=== Exercise aim ===
Please set down every entry below exactly as given.

Dataset items

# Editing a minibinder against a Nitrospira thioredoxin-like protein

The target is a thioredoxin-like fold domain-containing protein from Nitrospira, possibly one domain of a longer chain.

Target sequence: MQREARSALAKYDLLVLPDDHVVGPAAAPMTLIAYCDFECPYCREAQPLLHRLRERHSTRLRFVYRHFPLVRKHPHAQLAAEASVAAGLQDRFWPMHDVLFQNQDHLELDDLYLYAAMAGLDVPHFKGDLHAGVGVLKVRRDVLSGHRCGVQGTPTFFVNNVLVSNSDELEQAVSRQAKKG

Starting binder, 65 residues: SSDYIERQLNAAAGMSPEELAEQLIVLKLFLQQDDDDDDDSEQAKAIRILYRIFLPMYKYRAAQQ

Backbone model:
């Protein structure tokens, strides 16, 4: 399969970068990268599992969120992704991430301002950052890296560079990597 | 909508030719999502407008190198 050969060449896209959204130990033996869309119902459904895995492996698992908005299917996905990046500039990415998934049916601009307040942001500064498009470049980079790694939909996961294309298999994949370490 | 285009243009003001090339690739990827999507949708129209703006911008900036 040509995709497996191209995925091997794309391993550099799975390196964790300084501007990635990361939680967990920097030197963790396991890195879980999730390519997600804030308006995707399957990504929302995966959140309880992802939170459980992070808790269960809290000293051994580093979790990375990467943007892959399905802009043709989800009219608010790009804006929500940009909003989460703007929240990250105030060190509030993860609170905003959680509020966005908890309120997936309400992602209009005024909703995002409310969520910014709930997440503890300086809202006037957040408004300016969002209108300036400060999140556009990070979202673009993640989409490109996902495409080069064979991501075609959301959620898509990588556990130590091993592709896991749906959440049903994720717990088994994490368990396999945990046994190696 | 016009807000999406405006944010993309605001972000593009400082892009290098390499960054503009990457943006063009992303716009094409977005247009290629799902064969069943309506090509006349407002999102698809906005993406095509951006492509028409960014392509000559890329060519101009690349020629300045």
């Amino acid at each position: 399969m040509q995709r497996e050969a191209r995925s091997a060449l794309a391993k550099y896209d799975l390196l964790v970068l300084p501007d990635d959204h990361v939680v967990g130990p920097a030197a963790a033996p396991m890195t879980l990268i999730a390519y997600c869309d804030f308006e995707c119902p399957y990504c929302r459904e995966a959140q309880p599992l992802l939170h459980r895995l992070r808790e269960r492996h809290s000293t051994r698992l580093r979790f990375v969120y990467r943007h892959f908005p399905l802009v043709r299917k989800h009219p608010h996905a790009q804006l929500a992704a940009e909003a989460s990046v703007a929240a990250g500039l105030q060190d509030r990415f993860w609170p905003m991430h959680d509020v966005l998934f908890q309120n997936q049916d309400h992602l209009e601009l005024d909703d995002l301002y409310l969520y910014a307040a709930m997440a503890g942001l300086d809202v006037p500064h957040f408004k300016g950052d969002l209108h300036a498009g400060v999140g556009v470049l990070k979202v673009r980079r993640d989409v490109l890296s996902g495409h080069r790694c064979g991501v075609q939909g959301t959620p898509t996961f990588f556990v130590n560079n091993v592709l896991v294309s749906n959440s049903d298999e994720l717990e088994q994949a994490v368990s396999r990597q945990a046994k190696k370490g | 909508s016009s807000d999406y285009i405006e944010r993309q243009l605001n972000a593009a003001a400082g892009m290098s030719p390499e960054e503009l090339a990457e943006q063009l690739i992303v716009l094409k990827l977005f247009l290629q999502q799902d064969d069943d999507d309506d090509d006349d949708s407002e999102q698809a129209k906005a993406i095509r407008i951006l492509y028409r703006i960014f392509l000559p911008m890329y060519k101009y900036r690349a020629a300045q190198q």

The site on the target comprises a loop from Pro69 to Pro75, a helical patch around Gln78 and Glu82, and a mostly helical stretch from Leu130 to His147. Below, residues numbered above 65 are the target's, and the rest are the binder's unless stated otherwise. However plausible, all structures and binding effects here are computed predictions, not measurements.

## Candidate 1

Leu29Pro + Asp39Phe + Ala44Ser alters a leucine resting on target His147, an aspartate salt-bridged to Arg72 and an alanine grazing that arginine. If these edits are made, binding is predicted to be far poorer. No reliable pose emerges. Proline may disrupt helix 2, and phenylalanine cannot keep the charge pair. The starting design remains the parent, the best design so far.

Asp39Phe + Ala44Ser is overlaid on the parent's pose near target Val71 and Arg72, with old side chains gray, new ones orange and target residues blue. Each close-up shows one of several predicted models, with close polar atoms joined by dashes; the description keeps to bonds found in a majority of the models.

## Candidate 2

=== Answer space ===
# Editing a minibinder against a Nitrospira thioredoxin-like protein

The target is a thioredoxin-like fold domain-containing protein from Nitrospira, possibly one domain of a longer chain.

Target sequence: MQREARSALAKYDLLVLPDDHVVGPAAAPMTLIAYCDFECPYCREAQPLLHRLRERHSTRLRFVYRHFPLVRKHPHAQLAAEASVAAGLQDRFWPMHDVLFQNQDHLELDDLYLYAAMAGLDVPHFKGDLHAGVGVLKVRRDVLSGHRCGVQGTPTFFVNNVLVSNSDELEQAVSRQAKKG

Starting binder, 65 residues: SSDYIERQLNAAAGMSPEELAEQLIVLKLFLQQDDDDDDDSEQAKAIRILYRIFLPMYKYRAAQQ

Backbone model:
């Protein structure tokens, strides 16, 4: 399969970068990268599992969120992704991430301002950052890296560079990597 | 909508030719999502407008190198 050969060449896209959204130990033996869309119902459904895995492996698992908005299917996905990046500039990415998934049916601009307040942001500064498009470049980079790694939909996961294309298999994949370490 | 285009243009003001090339690739990827999507949708129209703006911008900036 040509995709497996191209995925091997794309391993550099799975390196964790300084501007990635990361939680967990920097030197963790396991890195879980999730390519997600804030308006995707399957990504929302995966959140309880992802939170459980992070808790269960809290000293051994580093979790990375990467943007892959399905802009043709989800009219608010790009804006929500940009909003989460703007929240990250105030060190509030993860609170905003959680509020966005908890309120997936309400992602209009005024909703995002409310969520910014709930997440503890300086809202006037957040408004300016969002209108300036400060999140556009990070979202673009993640989409490109996902495409080069064979991501075609959301959620898509990588556990130590091993592709896991749906959440049903994720717990088994994490368990396999945990046994190696 | 016009807000999406405006944010993309605001972000593009400082892009290098390499960054503009990457943006063009992303716009094409977005247009290629799902064969069943309506090509006349407002999102698809906005993406095509951006492509028409960014392509000559890329060519101009690349020629300045």
């Amino acid at each position: 399969m040509q995709r497996e050969a191209r995925s091997a060449l794309a391993k550099y896209d799975l390196l964790v970068l300084p501007d990635d959204h990361v939680v967990g130990p920097a030197a963790a033996p396991m890195t879980l990268i999730a390519y997600c869309d804030f308006e995707c119902p399957y990504c929302r459904e995966a959140q309880p599992l992802l939170h459980r895995l992070r808790e269960r492996h809290s000293t051994r698992l580093r979790f990375v969120y990467r943007h892959f908005p399905l802009v043709r299917k989800h009219p608010h996905a790009q804006l929500a992704a940009e909003a989460s990046v703007a929240a990250g500039l105030q060190d509030r990415f993860w609170p905003m991430h959680d509020v966005l998934f908890q309120n997936q049916d309400h992602l209009e601009l005024d909703d995002l301002y409310l969520y910014a307040a709930m997440a503890g942001l300086d809202v006037p500064h957040f408004k300016g950052d969002l209108h300036a498009g400060v999140g556009v470049l990070k979202v673009r980079r993640d989409v490109l890296s996902g495409h080069r790694c064979g991501v075609q939909g959301t959620p898509t996961f990588f556990v130590n560079n091993v592709l896991v294309s749906n959440s049903d298999e994720l717990e088994q994949a994490v368990s396999r990597q945990a046994k190696k370490g | 909508s016009s807000d999406y285009i405006e944010r993309q243009l605001n972000a593009a003001a400082g892009m290098s030719p390499e960054e503009l090339a990457e943006q063009l690739i992303v716009l094409k990827l977005f247009l290629q999502q799902d064969d069943d999507d309506d090509d006349d949708s407002e999102q698809a129209k906005a993406i095509r407008i951006l492509y028409r703006i960014f392509l000559p911008m890329y060519k101009y900036r690349a020629a300045q190198q």

The site on the target comprises a loop from Pro69 to Pro75, a helical patch around Gln78 and Glu82, and a mostly helical stretch from Leu130 to His147. Below, residues numbered above 65 are the target's, and the rest are the binder's unless stated otherwise. However plausible, all structures and binding effects here are computed predictions, not measurements.

## Candidate 1

Leu29Pro + Asp39Phe + Ala44Ser alters a leucine resting on target His147, an aspartate salt-bridged to Arg72 and an alanine grazing that arginine. If these edits are made, binding is predicted to be far poorer. No reliable pose emerges. Proline may disrupt helix 2, and phenylalanine cannot keep the charge pair. The starting design remains the parent, the best design so far.

Asp39Phe + Ala44Ser is overlaid on the parent's pose near target Val71 and Arg72, with old side chains gray, new ones orange and target residues blue. Each close-up shows one of several predicted models, with close polar atoms joined by dashes; the description keeps to bonds found in a majority of the models.

## Candidate 2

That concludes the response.